[Saved data entries]
* * * * * * * * *

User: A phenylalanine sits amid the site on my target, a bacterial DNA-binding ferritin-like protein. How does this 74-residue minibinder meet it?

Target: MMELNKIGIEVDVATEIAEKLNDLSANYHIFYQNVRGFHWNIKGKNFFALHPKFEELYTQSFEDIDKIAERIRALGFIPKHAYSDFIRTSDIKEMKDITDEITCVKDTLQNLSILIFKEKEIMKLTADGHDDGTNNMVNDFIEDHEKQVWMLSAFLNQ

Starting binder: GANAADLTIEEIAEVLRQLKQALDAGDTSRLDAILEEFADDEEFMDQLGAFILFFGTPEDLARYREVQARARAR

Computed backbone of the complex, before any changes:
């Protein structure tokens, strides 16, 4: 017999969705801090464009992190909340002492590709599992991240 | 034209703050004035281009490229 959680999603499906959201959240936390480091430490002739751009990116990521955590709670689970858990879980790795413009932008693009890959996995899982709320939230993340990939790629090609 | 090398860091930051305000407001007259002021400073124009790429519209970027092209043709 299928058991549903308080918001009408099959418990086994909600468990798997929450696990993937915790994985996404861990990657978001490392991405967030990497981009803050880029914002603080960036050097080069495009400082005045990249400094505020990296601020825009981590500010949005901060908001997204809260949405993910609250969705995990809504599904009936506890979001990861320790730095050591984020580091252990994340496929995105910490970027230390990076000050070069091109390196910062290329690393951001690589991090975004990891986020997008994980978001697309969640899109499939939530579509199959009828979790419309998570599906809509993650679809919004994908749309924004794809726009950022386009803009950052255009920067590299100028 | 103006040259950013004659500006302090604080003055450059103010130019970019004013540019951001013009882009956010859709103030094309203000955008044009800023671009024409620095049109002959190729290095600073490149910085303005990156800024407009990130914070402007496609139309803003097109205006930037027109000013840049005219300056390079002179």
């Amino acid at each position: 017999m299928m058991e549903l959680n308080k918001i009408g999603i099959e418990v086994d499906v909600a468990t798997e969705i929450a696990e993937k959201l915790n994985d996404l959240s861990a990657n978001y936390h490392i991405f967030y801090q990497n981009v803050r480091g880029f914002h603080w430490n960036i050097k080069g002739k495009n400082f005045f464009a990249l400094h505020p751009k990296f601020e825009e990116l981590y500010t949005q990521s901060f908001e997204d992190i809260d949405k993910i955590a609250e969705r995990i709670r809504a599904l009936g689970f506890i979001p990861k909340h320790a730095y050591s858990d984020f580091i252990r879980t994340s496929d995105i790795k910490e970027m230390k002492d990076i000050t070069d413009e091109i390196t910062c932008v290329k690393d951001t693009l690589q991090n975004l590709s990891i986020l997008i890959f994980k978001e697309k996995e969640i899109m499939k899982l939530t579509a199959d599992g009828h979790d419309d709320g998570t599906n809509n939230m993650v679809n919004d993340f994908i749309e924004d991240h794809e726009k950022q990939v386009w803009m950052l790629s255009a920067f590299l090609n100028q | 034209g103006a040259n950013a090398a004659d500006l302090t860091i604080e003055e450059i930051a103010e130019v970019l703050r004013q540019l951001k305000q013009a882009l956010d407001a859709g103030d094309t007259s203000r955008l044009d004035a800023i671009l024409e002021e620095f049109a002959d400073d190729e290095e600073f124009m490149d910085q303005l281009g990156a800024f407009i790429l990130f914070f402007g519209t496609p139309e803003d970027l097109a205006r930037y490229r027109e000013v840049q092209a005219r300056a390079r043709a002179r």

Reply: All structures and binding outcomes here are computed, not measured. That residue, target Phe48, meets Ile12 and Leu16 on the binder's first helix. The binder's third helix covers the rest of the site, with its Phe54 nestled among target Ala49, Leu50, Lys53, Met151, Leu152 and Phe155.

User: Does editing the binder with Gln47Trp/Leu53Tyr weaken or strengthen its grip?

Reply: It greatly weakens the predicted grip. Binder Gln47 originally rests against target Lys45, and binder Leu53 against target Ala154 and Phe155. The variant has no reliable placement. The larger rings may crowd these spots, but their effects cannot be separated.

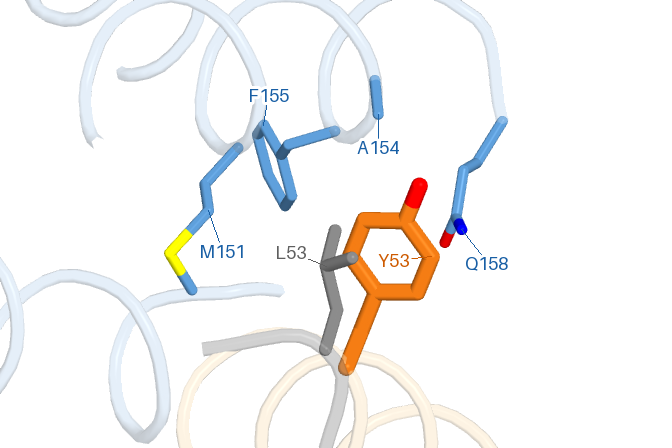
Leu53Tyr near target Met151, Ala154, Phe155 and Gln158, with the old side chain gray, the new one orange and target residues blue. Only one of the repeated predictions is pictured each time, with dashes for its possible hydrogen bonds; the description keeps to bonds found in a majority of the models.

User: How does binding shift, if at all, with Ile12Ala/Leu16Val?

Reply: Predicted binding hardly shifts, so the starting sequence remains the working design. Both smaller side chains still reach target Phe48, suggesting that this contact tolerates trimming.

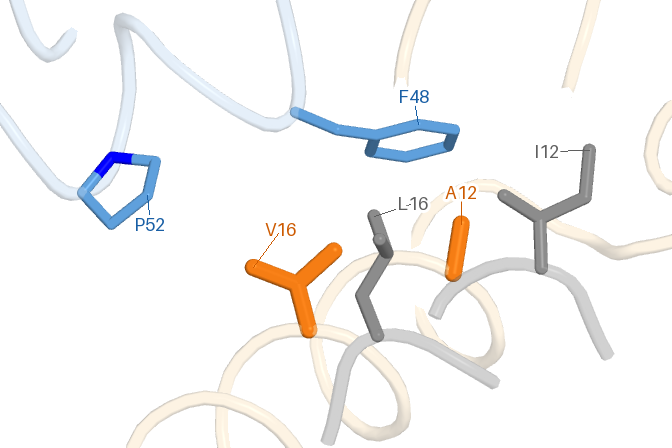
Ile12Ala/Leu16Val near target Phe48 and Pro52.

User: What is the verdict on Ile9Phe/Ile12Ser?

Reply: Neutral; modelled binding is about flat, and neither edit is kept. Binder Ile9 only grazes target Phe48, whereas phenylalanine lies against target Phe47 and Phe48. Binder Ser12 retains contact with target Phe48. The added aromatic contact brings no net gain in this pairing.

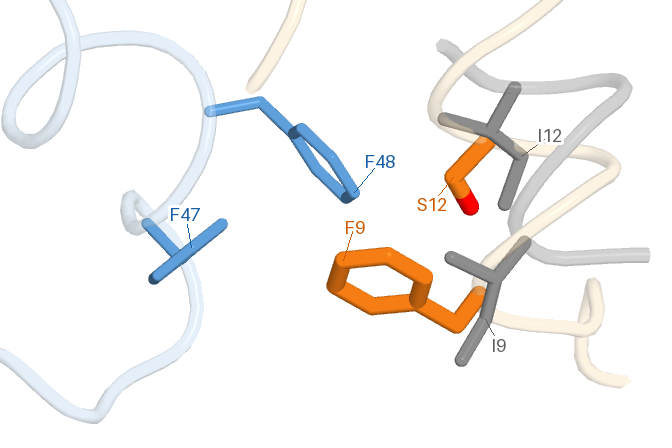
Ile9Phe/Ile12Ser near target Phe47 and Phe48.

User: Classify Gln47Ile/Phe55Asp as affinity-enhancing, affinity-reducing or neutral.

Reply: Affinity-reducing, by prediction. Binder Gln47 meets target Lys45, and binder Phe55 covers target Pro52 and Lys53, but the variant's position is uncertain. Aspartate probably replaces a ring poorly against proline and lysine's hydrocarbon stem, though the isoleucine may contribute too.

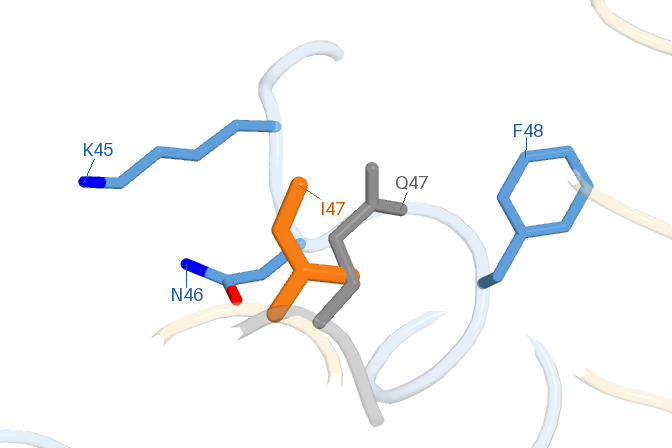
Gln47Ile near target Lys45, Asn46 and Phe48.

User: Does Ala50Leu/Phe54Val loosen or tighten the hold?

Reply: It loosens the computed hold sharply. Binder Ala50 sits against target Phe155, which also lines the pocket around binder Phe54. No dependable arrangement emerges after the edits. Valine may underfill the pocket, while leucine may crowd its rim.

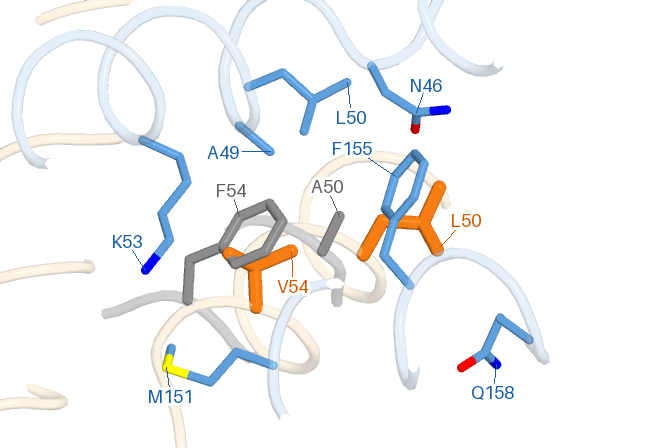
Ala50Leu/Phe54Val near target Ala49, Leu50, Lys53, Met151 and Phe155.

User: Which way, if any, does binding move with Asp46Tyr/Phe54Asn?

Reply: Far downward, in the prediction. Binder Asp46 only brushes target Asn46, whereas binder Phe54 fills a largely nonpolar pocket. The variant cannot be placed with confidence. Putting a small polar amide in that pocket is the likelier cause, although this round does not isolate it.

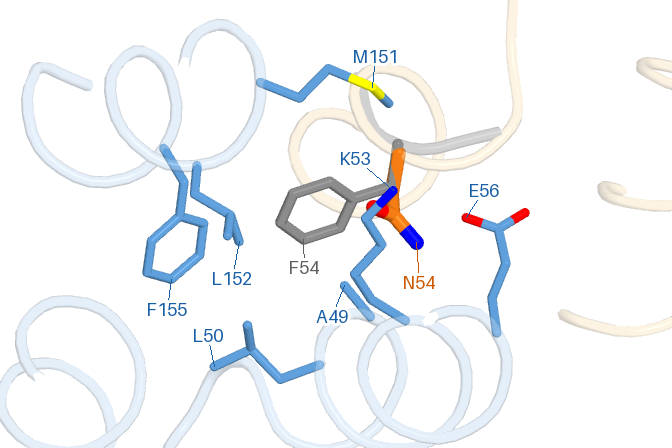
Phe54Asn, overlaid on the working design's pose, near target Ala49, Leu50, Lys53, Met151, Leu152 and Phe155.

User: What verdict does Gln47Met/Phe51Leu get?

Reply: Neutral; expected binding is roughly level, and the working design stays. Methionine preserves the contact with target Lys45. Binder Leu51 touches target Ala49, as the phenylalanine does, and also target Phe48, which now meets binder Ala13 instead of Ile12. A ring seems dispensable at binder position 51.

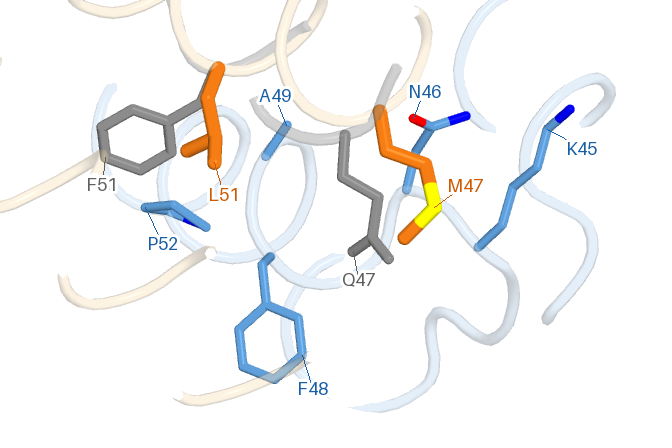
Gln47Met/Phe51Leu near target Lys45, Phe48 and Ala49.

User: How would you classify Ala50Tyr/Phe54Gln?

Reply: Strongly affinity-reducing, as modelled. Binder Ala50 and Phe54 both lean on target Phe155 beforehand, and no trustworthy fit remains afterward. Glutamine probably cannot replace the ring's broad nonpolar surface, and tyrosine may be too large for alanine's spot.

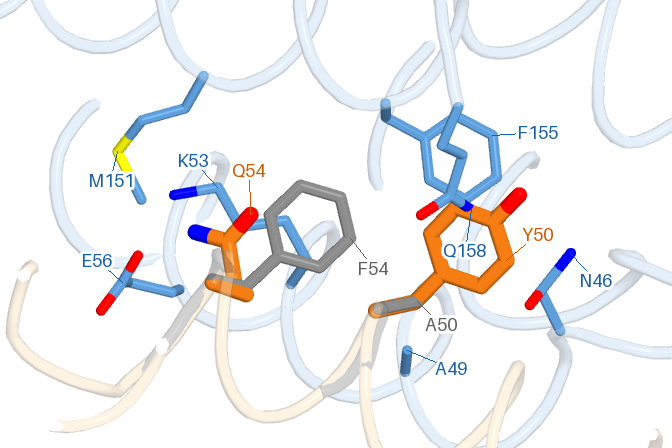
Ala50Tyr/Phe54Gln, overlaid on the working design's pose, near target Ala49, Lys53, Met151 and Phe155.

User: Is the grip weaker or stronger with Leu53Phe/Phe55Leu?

* * * * * * * * *

Task:
All that is needed is an exact copy of the entries above, minus the pictures.

Response below:
User: A phenylalanine sits amid the site on my target, a bacterial DNA-binding ferritin-like protein. How does this 74-residue minibinder meet it?

Target: MMELNKIGIEVDVATEIAEKLNDLSANYHIFYQNVRGFHWNIKGKNFFALHPKFEELYTQSFEDIDKIAERIRALGFIPKHAYSDFIRTSDIKEMKDITDEITCVKDTLQNLSILIFKEKEIMKLTADGHDDGTNNMVNDFIEDHEKQVWMLSAFLNQ

Starting binder: GANAADLTIEEIAEVLRQLKQALDAGDTSRLDAILEEFADDEEFMDQLGAFILFFGTPEDLARYREVQARARAR

Computed backbone of the complex, before any changes:
């Protein structure tokens, strides 16, 4: 017999969705801090464009992190909340002492590709599992991240 | 034209703050004035281009490229 959680999603499906959201959240936390480091430490002739751009990116990521955590709670689970858990879980790795413009932008693009890959996995899982709320939230993340990939790629090609 | 090398860091930051305000407001007259002021400073124009790429519209970027092209043709 299928058991549903308080918001009408099959418990086994909600468990798997929450696990993937915790994985996404861990990657978001490392991405967030990497981009803050880029914002603080960036050097080069495009400082005045990249400094505020990296601020825009981590500010949005901060908001997204809260949405993910609250969705995990809504599904009936506890979001990861320790730095050591984020580091252990994340496929995105910490970027230390990076000050070069091109390196910062290329690393951001690589991090975004990891986020997008994980978001697309969640899109499939939530579509199959009828979790419309998570599906809509993650679809919004994908749309924004794809726009950022386009803009950052255009920067590299100028 | 103006040259950013004659500006302090604080003055450059103010130019970019004013540019951001013009882009956010859709103030094309203000955008044009800023671009024409620095049109002959190729290095600073490149910085303005990156800024407009990130914070402007496609139309803003097109205006930037027109000013840049005219300056390079002179």
């Amino acid at each position: 017999m299928m058991e549903l959680n308080k918001i009408g999603i099959e418990v086994d499906v909600a468990t798997e969705i929450a696990e993937k959201l915790n994985d996404l959240s861990a990657n978001y936390h490392i991405f967030y801090q990497n981009v803050r480091g880029f914002h603080w430490n960036i050097k080069g002739k495009n400082f005045f464009a990249l400094h505020p751009k990296f601020e825009e990116l981590y500010t949005q990521s901060f908001e997204d992190i809260d949405k993910i955590a609250e969705r995990i709670r809504a599904l009936g689970f506890i979001p990861k909340h320790a730095y050591s858990d984020f580091i252990r879980t994340s496929d995105i790795k910490e970027m230390k002492d990076i000050t070069d413009e091109i390196t910062c932008v290329k690393d951001t693009l690589q991090n975004l590709s990891i986020l997008i890959f994980k978001e697309k996995e969640i899109m499939k899982l939530t579509a199959d599992g009828h979790d419309d709320g998570t599906n809509n939230m993650v679809n919004d993340f994908i749309e924004d991240h794809e726009k950022q990939v386009w803009m950052l790629s255009a920067f590299l090609n100028q | 034209g103006a040259n950013a090398a004659d500006l302090t860091i604080e003055e450059i930051a103010e130019v970019l703050r004013q540019l951001k305000q013009a882009l956010d407001a859709g103030d094309t007259s203000r955008l044009d004035a800023i671009l024409e002021e620095f049109a002959d400073d190729e290095e600073f124009m490149d910085q303005l281009g990156a800024f407009i790429l990130f914070f402007g519209t496609p139309e803003d970027l097109a205006r930037y490229r027109e000013v840049q092209a005219r300056a390079r043709a002179r």

Reply: All structures and binding outcomes here are computed, not measured. That residue, target Phe48, meets Ile12 and Leu16 on the binder's first helix. The binder's third helix covers the rest of the site, with its Phe54 nestled among target Ala49, Leu50, Lys53, Met151, Leu152 and Phe155.

User: Does editing the binder with Gln47Trp/Leu53Tyr weaken or strengthen its grip?

Reply: It greatly weakens the predicted grip. Binder Gln47 originally rests against target Lys45, and binder Leu53 against target Ala154 and Phe155. The variant has no reliable placement. The larger rings may crowd these spots, but their effects cannot be separated.

Leu53Tyr near target Met151, Ala154, Phe155 and Gln158, with the old side chain gray, the new one orange and target residues blue. Only one of the repeated predictions is pictured each time, with dashes for its possible hydrogen bonds; the description keeps to bonds found in a majority of the models.

User: How does binding shift, if at all, with Ile12Ala/Leu16Val?

Reply: Predicted binding hardly shifts, so the starting sequence remains the working design. Both smaller side chains still reach target Phe48, suggesting that this contact tolerates trimming.

Ile12Ala/Leu16Val near target Phe48 and Pro52.

User: What is the verdict on Ile9Phe/Ile12Ser?

Reply: Neutral; modelled binding is about flat, and neither edit is kept. Binder Ile9 only grazes target Phe48, whereas phenylalanine lies against target Phe47 and Phe48. Binder Ser12 retains contact with target Phe48. The added aromatic contact brings no net gain in this pairing.

Ile9Phe/Ile12Ser near target Phe47 and Phe48.

User: Classify Gln47Ile/Phe55Asp as affinity-enhancing, affinity-reducing or neutral.

Reply: Affinity-reducing, by prediction. Binder Gln47 meets target Lys45, and binder Phe55 covers target Pro52 and Lys53, but the variant's position is uncertain. Aspartate probably replaces a ring poorly against proline and lysine's hydrocarbon stem, though the isoleucine may contribute too.

Gln47Ile near target Lys45, Asn46 and Phe48.

User: Does Ala50Leu/Phe54Val loosen or tighten the hold?

Reply: It loosens the computed hold sharply. Binder Ala50 sits against target Phe155, which also lines the pocket around binder Phe54. No dependable arrangement emerges after the edits. Valine may underfill the pocket, while leucine may crowd its rim.

Ala50Leu/Phe54Val near target Ala49, Leu50, Lys53, Met151 and Phe155.

User: Which way, if any, does binding move with Asp46Tyr/Phe54Asn?

Reply: Far downward, in the prediction. Binder Asp46 only brushes target Asn46, whereas binder Phe54 fills a largely nonpolar pocket. The variant cannot be placed with confidence. Putting a small polar amide in that pocket is the likelier cause, although this round does not isolate it.

Phe54Asn, overlaid on the working design's pose, near target Ala49, Leu50, Lys53, Met151, Leu152 and Phe155.

User: What verdict does Gln47Met/Phe51Leu get?

Reply: Neutral; expected binding is roughly level, and the working design stays. Methionine preserves the contact with target Lys45. Binder Leu51 touches target Ala49, as the phenylalanine does, and also target Phe48, which now meets binder Ala13 instead of Ile12. A ring seems dispensable at binder position 51.

Gln47Met/Phe51Leu near target Lys45, Phe48 and Ala49.

User: How would you classify Ala50Tyr/Phe54Gln?

Reply: Strongly affinity-reducing, as modelled. Binder Ala50 and Phe54 both lean on target Phe155 beforehand, and no trustworthy fit remains afterward. Glutamine probably cannot replace the ring's broad nonpolar surface, and tyrosine may be too large for alanine's spot.

Ala50Tyr/Phe54Gln, overlaid on the working design's pose, near target Ala49, Lys53, Met151 and Phe155.

User: Is the grip weaker or stronger with Leu53Phe/Phe55Leu?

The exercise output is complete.